**DATASET CONTENT**

-- Opening Marker --

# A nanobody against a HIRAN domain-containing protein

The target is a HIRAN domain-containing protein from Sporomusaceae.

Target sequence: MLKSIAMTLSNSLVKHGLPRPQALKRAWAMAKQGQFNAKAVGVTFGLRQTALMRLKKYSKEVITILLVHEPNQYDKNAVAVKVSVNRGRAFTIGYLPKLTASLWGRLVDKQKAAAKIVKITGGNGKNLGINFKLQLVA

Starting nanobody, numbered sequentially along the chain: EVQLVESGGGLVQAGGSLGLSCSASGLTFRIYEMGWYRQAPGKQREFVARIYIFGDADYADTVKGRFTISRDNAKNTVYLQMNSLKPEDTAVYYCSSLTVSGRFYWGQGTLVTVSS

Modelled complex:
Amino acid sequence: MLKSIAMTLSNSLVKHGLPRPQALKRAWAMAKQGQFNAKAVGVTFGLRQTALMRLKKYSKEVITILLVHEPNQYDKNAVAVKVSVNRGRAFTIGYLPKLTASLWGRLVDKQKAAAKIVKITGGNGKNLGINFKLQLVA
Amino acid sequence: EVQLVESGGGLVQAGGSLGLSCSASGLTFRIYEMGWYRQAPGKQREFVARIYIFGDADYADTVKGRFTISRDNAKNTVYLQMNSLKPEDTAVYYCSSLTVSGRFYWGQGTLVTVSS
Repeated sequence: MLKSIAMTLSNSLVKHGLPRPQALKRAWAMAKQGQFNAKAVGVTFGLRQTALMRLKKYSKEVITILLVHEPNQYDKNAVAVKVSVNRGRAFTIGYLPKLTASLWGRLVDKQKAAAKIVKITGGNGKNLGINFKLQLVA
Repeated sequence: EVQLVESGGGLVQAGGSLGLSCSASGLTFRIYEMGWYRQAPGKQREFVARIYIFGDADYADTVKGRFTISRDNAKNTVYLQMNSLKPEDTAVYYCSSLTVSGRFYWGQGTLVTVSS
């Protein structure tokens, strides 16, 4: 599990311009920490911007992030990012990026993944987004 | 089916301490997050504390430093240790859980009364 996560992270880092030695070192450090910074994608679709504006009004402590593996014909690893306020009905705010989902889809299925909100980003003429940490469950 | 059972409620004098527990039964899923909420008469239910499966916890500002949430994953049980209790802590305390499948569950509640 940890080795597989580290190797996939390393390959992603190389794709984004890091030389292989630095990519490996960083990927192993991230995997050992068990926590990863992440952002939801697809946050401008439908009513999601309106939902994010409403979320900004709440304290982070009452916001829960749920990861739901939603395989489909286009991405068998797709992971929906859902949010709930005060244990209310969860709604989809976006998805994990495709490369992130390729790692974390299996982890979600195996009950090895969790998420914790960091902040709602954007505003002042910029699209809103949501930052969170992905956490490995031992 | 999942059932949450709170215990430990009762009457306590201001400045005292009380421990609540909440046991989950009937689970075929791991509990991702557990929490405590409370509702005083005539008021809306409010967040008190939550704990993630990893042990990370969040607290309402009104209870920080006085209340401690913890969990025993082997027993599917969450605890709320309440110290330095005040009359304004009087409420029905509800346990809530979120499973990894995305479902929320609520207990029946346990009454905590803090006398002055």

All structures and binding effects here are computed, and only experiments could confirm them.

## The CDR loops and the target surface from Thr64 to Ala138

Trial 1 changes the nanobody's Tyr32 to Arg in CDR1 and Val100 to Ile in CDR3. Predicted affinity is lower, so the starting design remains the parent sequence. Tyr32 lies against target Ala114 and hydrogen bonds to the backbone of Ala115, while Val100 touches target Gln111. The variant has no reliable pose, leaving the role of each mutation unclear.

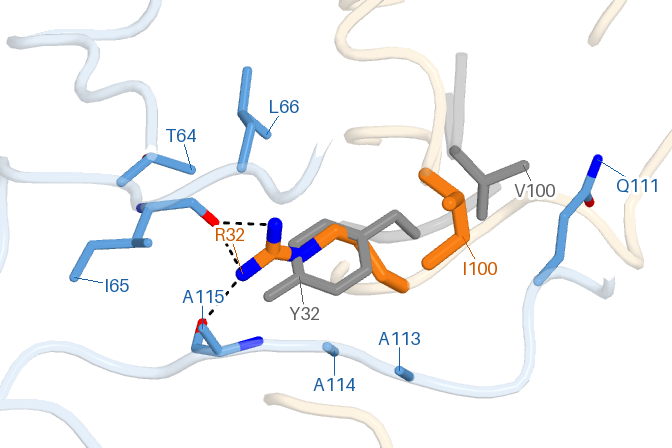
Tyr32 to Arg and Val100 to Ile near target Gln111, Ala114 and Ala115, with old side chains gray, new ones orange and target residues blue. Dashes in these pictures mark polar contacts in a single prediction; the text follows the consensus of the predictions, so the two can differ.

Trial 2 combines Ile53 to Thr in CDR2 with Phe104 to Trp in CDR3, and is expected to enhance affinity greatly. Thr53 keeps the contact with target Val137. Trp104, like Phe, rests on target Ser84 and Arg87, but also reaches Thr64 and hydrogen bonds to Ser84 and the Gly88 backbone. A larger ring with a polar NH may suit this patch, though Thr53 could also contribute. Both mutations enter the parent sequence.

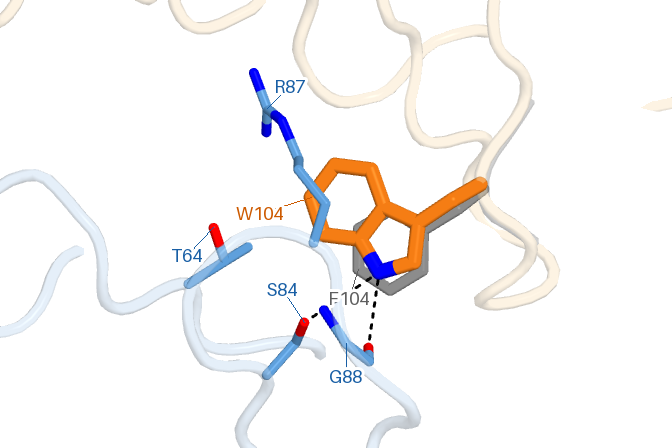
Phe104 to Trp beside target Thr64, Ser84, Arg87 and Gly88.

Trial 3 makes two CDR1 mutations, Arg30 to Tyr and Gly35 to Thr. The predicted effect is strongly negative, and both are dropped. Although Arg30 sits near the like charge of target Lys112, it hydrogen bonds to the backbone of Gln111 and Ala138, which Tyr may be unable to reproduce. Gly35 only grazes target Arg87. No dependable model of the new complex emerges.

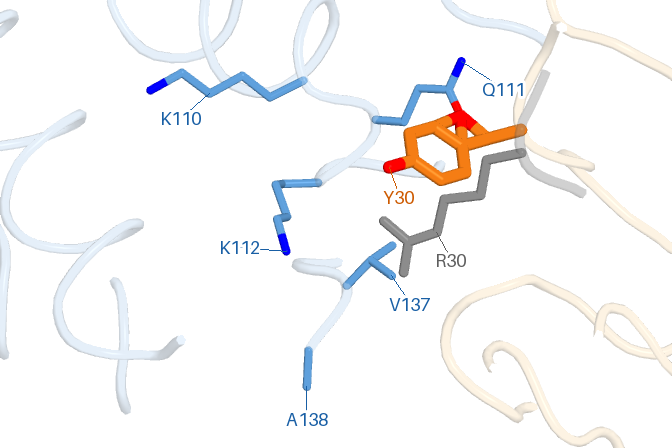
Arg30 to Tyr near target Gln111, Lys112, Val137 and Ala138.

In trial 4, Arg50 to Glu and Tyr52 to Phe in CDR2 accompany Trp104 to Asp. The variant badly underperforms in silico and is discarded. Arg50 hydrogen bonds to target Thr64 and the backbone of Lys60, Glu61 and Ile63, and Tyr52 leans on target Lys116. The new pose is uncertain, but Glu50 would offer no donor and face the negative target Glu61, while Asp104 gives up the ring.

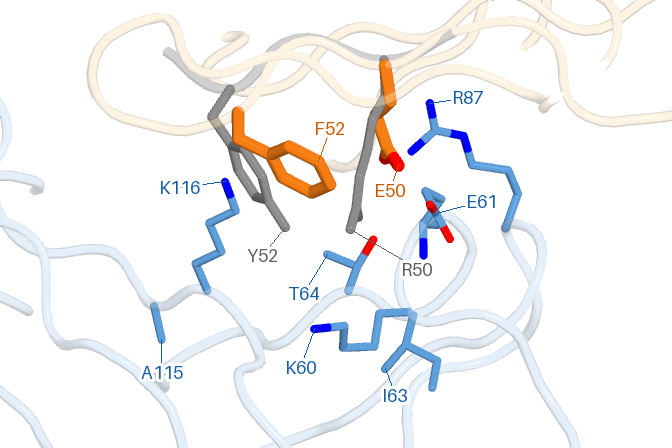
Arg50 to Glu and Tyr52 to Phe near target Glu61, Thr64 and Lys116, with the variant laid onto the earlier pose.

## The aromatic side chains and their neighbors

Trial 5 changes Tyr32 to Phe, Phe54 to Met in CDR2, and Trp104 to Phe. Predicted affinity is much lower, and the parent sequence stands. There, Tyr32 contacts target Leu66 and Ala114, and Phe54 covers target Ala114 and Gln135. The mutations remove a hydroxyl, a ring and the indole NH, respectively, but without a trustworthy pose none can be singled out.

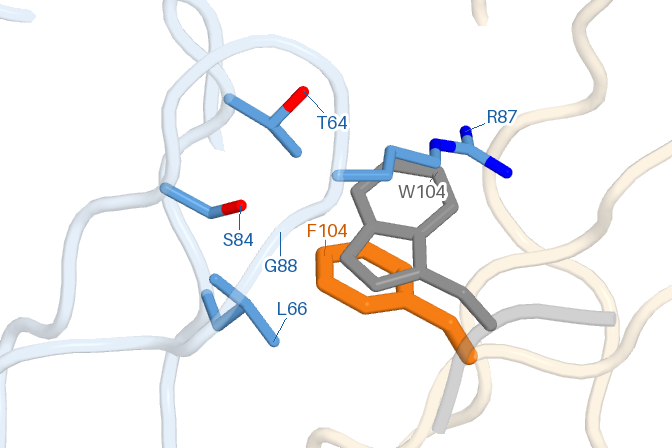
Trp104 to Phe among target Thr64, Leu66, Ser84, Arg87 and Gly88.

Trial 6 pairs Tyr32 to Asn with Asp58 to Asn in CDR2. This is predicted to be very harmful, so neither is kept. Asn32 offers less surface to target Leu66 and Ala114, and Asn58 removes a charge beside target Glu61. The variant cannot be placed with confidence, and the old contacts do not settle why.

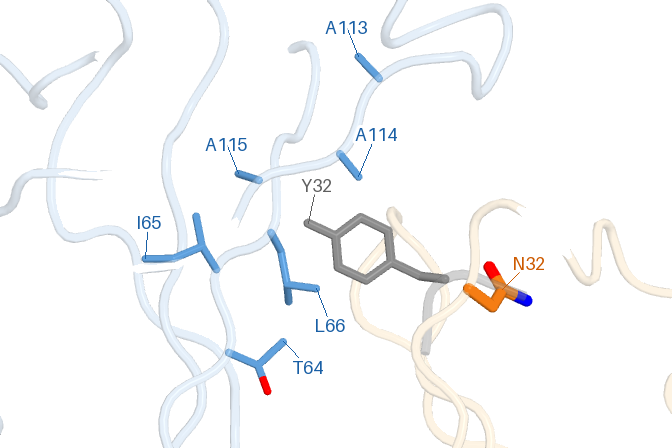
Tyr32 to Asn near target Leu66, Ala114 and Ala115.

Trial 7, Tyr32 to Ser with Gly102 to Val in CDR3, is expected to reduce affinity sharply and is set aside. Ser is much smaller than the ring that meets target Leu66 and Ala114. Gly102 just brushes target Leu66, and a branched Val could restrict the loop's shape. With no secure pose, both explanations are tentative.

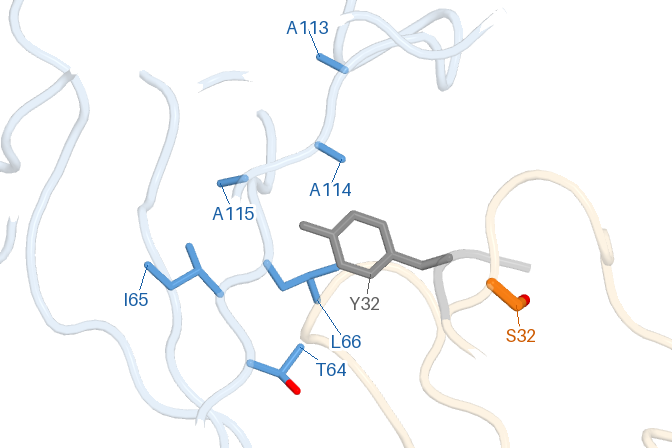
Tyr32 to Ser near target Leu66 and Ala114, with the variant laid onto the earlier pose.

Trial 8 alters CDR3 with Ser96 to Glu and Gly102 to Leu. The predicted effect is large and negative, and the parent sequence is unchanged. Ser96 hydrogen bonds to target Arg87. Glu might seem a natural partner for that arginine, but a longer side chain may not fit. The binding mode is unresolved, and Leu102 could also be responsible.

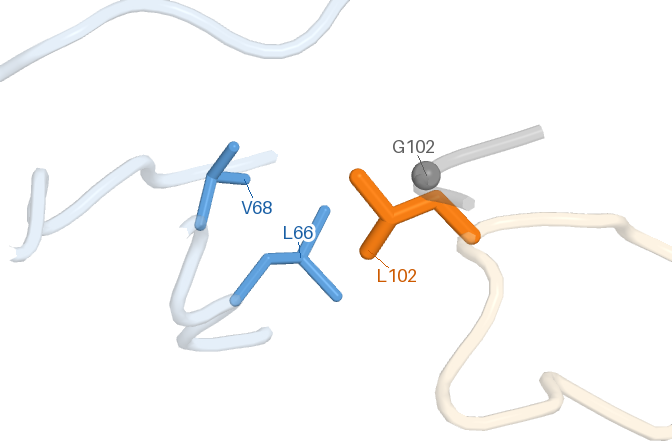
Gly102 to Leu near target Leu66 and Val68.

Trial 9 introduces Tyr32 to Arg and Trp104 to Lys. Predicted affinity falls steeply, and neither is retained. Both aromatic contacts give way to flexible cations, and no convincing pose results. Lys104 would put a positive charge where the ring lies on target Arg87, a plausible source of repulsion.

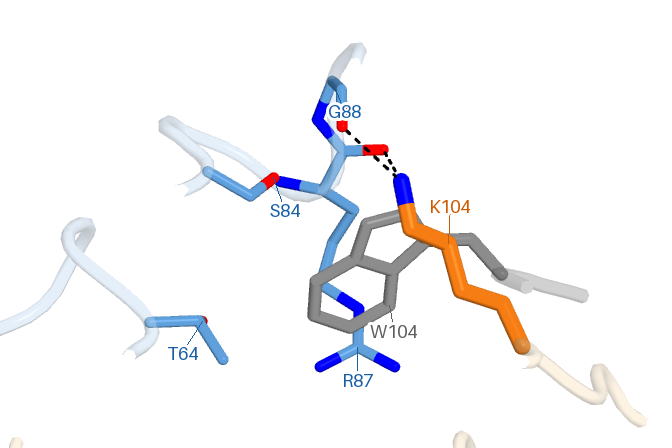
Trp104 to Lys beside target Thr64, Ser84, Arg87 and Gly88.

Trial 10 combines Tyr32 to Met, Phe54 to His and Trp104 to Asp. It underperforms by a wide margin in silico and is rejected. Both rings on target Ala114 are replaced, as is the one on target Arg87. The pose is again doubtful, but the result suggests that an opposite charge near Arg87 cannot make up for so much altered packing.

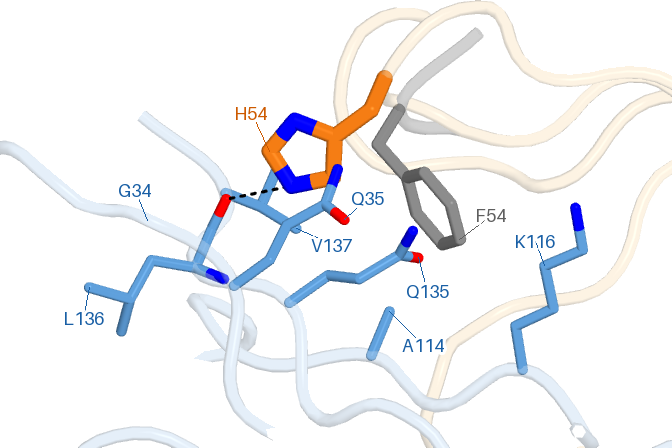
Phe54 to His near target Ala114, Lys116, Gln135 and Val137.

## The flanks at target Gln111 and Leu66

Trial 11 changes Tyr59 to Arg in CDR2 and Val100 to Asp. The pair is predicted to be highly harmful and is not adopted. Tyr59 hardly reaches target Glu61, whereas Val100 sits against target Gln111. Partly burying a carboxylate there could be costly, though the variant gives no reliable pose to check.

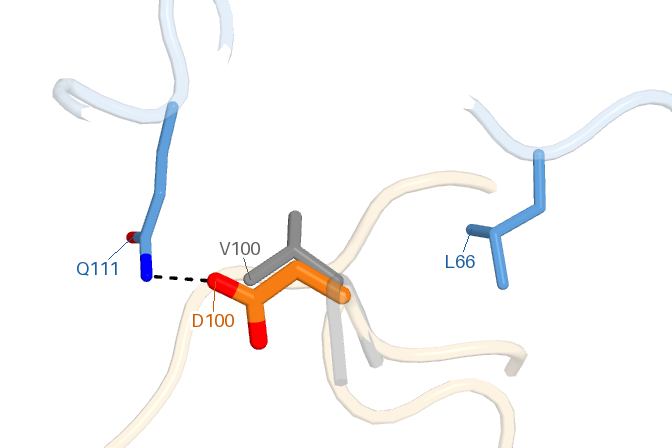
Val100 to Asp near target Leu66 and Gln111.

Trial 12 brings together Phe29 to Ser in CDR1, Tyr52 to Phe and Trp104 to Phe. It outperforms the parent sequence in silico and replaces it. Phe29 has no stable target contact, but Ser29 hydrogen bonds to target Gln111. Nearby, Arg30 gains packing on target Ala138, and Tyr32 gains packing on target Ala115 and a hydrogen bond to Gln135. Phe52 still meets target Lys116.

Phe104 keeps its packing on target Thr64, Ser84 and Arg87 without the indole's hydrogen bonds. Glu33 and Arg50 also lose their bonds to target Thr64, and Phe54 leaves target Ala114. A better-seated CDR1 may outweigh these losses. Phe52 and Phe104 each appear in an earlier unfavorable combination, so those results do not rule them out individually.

-- Closing Marker --

**ASSIGNED TASK**
A verbatim reproduction is expected: starting at the line above that has "Tyr32 to Arg and Val100", ending at the line that has "Trp104 to Phe among", both included, and with no pictures and no other lines.

**COMPLETED TASK**
Tyr32 to Arg and Val100 to Ile near target Gln111, Ala114 and Ala115, with old side chains gray, new ones orange and target residues blue. Dashes in these pictures mark polar contacts in a single prediction; the text follows the consensus of the predictions, so the two can differ.

Trial 2 combines Ile53 to Thr in CDR2 with Phe104 to Trp in CDR3, and is expected to enhance affinity greatly. Thr53 keeps the contact with target Val137. Trp104, like Phe, rests on target Ser84 and Arg87, but also reaches Thr64 and hydrogen bonds to Ser84 and the Gly88 backbone. A larger ring with a polar NH may suit this patch, though Thr53 could also contribute. Both mutations enter the parent sequence.

Phe104 to Trp beside target Thr64, Ser84, Arg87 and Gly88.

Trial 3 makes two CDR1 mutations, Arg30 to Tyr and Gly35 to Thr. The predicted effect is strongly negative, and both are dropped. Although Arg30 sits near the like charge of target Lys112, it hydrogen bonds to the backbone of Gln111 and Ala138, which Tyr may be unable to reproduce. Gly35 only grazes target Arg87. No dependable model of the new complex emerges.

Arg30 to Tyr near target Gln111, Lys112, Val137 and Ala138.

In trial 4, Arg50 to Glu and Tyr52 to Phe in CDR2 accompany Trp104 to Asp. The variant badly underperforms in silico and is discarded. Arg50 hydrogen bonds to target Thr64 and the backbone of Lys60, Glu61 and Ile63, and Tyr52 leans on target Lys116. The new pose is uncertain, but Glu50 would offer no donor and face the negative target Glu61, while Asp104 gives up the ring.

Arg50 to Glu and Tyr52 to Phe near target Glu61, Thr64 and Lys116, with the variant laid onto the earlier pose.

## The aromatic side chains and their neighbors

Trial 5 changes Tyr32 to Phe, Phe54 to Met in CDR2, and Trp104 to Phe. Predicted affinity is much lower, and the parent sequence stands. There, Tyr32 contacts target Leu66 and Ala114, and Phe54 covers target Ala114 and Gln135. The mutations remove a hydroxyl, a ring and the indole NH, respectively, but without a trustworthy pose none can be singled out.

Trp104 to Phe among target Thr64, Leu66, Ser84, Arg87 and Gly88.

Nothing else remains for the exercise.